DATASET CONTENT:
****************************************

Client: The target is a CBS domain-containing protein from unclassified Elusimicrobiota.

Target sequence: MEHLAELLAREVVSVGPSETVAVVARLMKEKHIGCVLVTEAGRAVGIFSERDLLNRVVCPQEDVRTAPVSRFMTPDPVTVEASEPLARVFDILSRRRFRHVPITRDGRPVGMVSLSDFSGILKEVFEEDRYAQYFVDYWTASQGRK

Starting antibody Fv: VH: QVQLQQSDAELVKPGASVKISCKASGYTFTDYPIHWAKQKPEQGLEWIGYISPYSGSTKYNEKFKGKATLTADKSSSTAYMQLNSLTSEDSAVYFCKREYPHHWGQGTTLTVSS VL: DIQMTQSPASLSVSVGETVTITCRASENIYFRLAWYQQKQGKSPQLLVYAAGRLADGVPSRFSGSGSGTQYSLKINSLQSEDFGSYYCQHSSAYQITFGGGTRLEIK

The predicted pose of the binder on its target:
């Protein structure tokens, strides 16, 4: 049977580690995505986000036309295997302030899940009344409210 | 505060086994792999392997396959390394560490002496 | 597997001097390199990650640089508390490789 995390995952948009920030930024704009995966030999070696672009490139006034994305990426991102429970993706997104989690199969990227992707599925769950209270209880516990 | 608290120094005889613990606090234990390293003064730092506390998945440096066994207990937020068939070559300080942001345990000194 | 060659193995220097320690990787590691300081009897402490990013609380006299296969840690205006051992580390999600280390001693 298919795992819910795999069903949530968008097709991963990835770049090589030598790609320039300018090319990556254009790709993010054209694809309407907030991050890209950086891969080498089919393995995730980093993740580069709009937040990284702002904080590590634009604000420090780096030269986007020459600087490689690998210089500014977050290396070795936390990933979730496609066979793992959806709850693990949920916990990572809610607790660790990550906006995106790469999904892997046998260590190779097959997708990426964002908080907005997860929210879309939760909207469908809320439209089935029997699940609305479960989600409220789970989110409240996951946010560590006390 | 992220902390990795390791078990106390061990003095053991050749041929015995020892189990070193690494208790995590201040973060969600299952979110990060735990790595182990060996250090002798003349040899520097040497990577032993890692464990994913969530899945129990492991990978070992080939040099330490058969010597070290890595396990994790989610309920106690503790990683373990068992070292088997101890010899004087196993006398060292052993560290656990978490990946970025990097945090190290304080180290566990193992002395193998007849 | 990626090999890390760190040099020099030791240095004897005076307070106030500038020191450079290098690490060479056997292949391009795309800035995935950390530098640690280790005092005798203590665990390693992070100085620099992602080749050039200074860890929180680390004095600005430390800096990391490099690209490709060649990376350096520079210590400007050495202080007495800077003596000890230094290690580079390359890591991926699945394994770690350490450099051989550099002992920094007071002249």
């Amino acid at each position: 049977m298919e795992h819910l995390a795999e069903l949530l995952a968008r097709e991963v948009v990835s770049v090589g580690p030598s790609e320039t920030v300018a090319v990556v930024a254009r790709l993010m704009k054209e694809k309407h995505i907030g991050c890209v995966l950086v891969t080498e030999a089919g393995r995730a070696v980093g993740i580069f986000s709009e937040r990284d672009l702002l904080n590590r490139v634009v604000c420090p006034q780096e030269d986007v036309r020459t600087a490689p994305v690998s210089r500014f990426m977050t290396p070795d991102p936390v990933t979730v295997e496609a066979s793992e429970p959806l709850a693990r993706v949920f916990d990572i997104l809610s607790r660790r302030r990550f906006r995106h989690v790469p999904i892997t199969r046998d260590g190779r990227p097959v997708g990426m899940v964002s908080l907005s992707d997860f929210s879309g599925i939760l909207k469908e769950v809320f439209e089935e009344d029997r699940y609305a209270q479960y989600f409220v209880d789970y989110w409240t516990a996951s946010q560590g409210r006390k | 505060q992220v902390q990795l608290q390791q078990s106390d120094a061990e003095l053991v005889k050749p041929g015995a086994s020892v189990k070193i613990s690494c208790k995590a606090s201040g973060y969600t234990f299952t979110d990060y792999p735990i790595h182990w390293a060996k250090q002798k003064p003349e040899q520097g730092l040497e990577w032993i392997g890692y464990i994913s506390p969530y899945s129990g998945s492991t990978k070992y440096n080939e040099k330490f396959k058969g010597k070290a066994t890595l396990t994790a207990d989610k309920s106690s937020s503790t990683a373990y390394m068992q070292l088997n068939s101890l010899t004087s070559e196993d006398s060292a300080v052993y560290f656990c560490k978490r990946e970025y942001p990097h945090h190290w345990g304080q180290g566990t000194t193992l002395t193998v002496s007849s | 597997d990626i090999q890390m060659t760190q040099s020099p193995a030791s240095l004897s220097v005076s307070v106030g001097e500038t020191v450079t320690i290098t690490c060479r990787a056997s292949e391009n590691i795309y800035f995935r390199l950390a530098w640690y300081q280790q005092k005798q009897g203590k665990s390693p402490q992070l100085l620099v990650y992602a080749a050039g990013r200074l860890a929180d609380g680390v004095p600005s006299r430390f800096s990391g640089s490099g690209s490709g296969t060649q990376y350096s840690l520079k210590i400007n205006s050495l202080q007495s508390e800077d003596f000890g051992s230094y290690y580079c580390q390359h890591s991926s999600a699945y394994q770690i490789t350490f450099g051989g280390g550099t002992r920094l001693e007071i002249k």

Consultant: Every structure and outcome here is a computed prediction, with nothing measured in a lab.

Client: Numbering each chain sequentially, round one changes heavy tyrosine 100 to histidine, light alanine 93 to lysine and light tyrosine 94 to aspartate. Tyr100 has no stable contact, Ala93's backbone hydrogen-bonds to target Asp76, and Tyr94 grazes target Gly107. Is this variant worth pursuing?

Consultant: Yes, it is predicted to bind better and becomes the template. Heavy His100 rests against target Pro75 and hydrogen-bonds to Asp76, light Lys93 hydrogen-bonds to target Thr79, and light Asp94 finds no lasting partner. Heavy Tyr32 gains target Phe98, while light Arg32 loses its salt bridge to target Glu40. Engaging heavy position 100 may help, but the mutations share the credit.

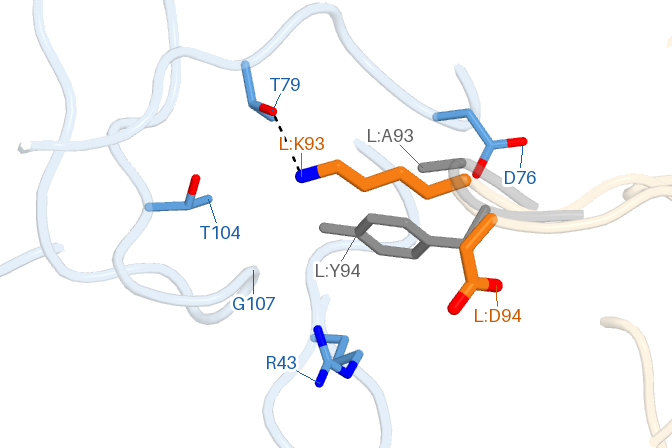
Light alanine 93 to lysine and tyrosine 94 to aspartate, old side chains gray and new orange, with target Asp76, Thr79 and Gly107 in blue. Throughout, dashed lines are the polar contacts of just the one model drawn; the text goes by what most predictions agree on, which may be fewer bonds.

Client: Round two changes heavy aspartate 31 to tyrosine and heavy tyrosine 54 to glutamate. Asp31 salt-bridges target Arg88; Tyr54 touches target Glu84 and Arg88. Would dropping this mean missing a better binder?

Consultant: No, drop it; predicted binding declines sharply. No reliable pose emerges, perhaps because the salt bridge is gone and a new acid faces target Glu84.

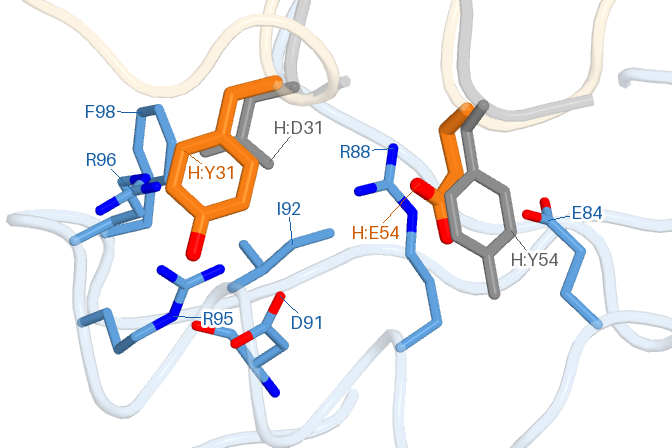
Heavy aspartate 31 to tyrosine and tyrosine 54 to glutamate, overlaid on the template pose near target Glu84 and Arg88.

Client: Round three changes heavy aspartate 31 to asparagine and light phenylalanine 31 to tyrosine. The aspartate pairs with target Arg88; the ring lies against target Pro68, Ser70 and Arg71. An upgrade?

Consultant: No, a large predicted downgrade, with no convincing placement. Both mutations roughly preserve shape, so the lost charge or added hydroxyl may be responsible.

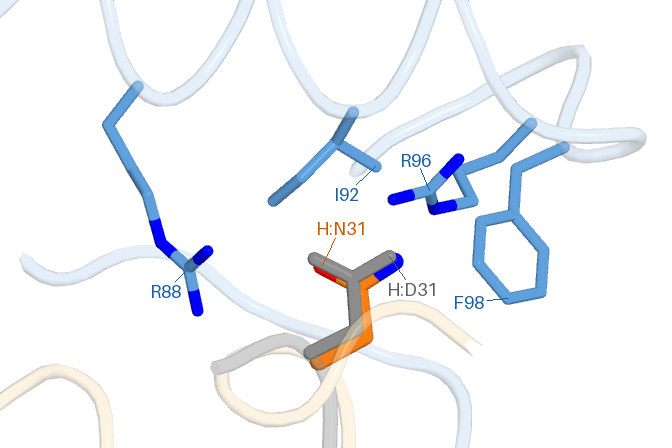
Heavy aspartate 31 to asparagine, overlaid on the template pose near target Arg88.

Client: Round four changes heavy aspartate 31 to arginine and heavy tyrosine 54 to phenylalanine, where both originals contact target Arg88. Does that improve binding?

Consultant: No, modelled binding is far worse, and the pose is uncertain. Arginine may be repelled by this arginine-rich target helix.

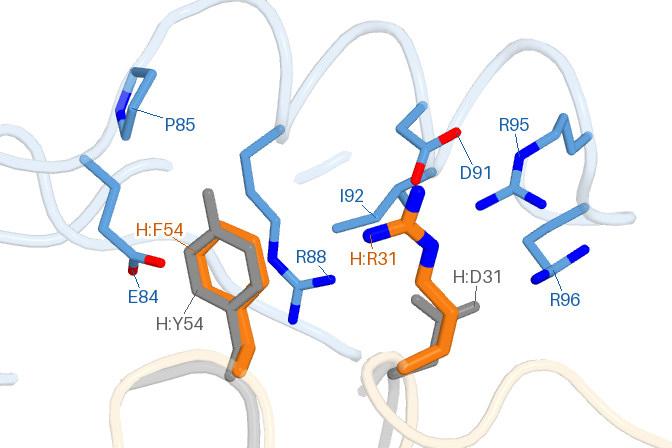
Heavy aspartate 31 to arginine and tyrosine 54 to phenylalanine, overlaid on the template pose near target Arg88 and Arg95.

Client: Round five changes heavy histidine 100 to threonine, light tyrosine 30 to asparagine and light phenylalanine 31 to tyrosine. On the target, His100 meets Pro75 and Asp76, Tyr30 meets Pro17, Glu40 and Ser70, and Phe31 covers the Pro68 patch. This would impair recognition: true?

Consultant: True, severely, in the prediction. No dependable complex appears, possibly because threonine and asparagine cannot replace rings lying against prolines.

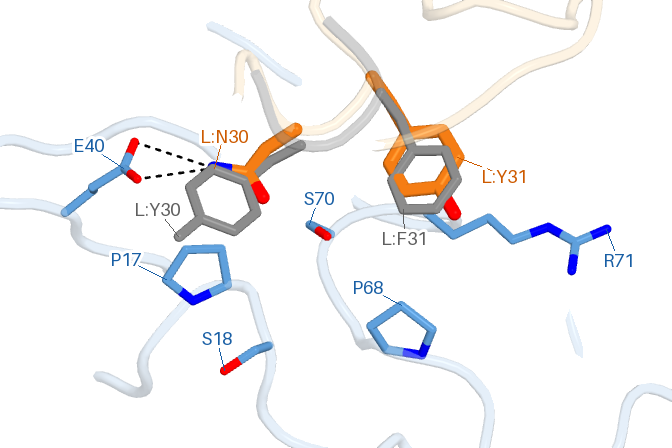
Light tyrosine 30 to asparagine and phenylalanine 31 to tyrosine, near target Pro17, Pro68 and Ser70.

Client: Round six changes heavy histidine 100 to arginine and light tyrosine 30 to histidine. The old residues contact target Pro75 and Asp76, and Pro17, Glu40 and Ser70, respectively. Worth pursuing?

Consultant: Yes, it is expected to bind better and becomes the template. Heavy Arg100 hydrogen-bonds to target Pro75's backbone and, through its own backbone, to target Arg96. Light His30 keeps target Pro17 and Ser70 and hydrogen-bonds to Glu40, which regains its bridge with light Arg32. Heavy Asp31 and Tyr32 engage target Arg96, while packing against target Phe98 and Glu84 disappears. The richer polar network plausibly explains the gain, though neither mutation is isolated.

****************************************

TASK TO CARRY OUT: In this exercise, copy only the lines from the opening line of the material through the line where "The predicted pose" appears.

RESULT OF THE EXERCISE:
Client: The target is a CBS domain-containing protein from unclassified Elusimicrobiota.

Target sequence: MEHLAELLAREVVSVGPSETVAVVARLMKEKHIGCVLVTEAGRAVGIFSERDLLNRVVCPQEDVRTAPVSRFMTPDPVTVEASEPLARVFDILSRRRFRHVPITRDGRPVGMVSLSDFSGILKEVFEEDRYAQYFVDYWTASQGRK

Starting antibody Fv: VH: QVQLQQSDAELVKPGASVKISCKASGYTFTDYPIHWAKQKPEQGLEWIGYISPYSGSTKYNEKFKGKATLTADKSSSTAYMQLNSLTSEDSAVYFCKREYPHHWGQGTTLTVSS VL: DIQMTQSPASLSVSVGETVTITCRASENIYFRLAWYQQKQGKSPQLLVYAAGRLADGVPSRFSGSGSGTQYSLKINSLQSEDFGSYYCQHSSAYQITFGGGTRLEIK

The predicted pose of the binder on its target:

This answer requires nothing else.